И указал прутиком на Луца.
— Товарищ майор, извините, я не фронтовик, — ответил Луц, шевеля пальцами. — Я из спецшколы.
— Из спецшколы? А кто в спецшколе учил вас так относиться к материальной части? Кто вам всем, фронтовикам, стоящим здесь, — Градусов возвысил голос, — дал право так разгильдяйски относиться к чистке матчасти? Государство тратит на вас деньги, из вас хотят воспитать настоящих офицеров, а вы забываете первые свои обязанности! Это ваше орудие! Пре-е… Предупреждаю, помкомвзвода! Впредь поступать буду только так! Плохо почищены орудия — чистить их будете сами. Лично! Коли плохо требуете с людей.
Взвод молчал.

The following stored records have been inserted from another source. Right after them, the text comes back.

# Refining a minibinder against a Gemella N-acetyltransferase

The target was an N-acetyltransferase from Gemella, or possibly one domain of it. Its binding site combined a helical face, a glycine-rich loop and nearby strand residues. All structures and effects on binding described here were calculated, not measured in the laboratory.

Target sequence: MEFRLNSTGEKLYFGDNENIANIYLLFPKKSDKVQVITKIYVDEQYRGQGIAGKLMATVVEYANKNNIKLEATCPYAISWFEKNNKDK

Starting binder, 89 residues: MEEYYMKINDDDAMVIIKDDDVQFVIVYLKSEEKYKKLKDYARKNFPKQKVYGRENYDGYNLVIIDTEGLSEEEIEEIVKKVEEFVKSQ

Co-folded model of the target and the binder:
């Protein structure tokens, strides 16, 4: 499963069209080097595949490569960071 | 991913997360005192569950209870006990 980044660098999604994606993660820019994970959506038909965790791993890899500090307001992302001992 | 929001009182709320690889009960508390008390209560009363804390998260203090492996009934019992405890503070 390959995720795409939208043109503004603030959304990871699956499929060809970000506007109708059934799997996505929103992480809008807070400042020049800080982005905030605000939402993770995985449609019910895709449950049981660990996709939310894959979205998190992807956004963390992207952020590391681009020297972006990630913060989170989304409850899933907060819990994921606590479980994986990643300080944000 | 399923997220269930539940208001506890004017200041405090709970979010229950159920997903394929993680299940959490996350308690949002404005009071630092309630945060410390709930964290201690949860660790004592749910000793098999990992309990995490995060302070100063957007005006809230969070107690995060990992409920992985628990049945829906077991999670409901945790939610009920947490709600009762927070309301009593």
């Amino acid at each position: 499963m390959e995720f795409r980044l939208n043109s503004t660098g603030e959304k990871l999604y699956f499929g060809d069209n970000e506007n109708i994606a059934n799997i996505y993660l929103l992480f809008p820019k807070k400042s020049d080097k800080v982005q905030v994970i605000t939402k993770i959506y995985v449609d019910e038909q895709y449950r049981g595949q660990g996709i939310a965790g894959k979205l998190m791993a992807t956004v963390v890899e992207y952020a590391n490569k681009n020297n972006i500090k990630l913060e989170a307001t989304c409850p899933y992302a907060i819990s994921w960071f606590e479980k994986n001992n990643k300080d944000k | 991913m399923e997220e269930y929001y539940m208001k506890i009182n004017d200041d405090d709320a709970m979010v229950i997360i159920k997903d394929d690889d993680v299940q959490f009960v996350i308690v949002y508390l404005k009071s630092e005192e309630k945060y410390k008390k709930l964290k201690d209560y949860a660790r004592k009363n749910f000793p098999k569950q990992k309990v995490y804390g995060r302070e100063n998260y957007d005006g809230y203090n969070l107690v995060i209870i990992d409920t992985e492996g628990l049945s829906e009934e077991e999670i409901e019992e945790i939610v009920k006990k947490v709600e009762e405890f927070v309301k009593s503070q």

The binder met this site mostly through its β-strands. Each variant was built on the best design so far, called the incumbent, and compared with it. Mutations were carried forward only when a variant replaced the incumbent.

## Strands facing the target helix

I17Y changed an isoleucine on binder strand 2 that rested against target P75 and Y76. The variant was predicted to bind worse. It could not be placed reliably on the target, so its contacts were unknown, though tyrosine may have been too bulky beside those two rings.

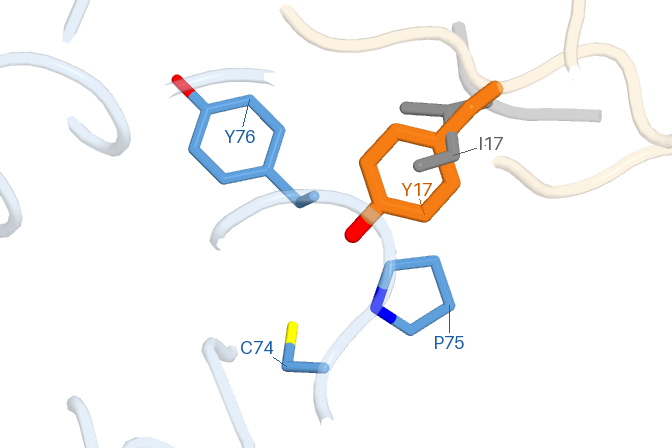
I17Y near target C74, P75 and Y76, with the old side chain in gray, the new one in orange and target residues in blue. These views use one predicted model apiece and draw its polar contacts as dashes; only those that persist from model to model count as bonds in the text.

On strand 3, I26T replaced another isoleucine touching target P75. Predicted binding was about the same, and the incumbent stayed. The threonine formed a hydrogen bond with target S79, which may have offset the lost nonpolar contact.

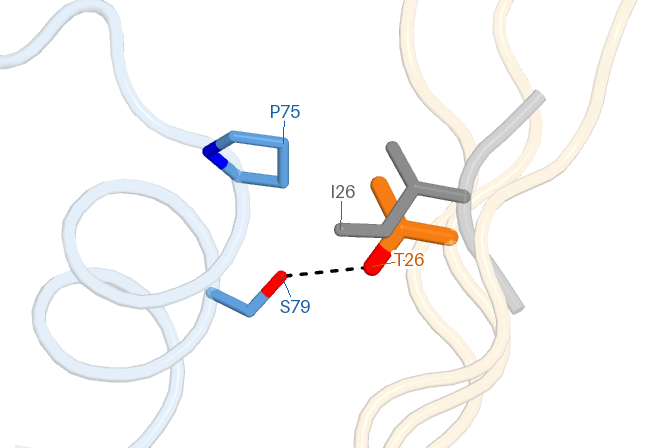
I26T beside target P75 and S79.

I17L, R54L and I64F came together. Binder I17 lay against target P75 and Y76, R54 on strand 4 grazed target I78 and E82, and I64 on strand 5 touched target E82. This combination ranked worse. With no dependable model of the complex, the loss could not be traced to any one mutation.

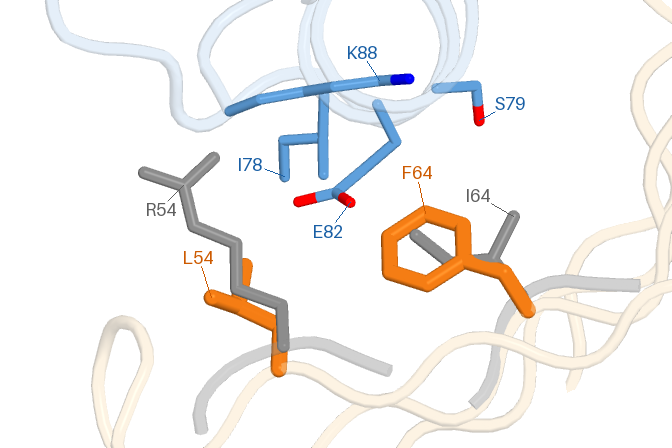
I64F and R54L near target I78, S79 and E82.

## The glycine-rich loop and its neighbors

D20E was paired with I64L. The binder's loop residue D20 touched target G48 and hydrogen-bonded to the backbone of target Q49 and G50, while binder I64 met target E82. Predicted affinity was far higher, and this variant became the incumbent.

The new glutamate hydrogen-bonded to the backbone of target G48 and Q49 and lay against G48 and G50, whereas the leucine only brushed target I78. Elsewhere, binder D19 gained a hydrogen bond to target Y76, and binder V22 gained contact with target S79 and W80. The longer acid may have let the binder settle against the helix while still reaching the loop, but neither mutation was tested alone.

Грачевский кусал жалко дергавшиеся губы, не мог выговорить ни слова.
— Здорово он вас тут!.. — насмешливо сказал Алексей.
— А ты не возмущайся раньше времени, — ответил Борис, весь подбираясь. — Пойду доложу.
И, поправив фуражку, строевым шагом подошел к Градусову; смуглое лицо Бориса вдруг преобразилось — выразило подчеркнутую строгость и одновременно готовность на все, — и летящим великолепным движением он поднес руку к козырьку.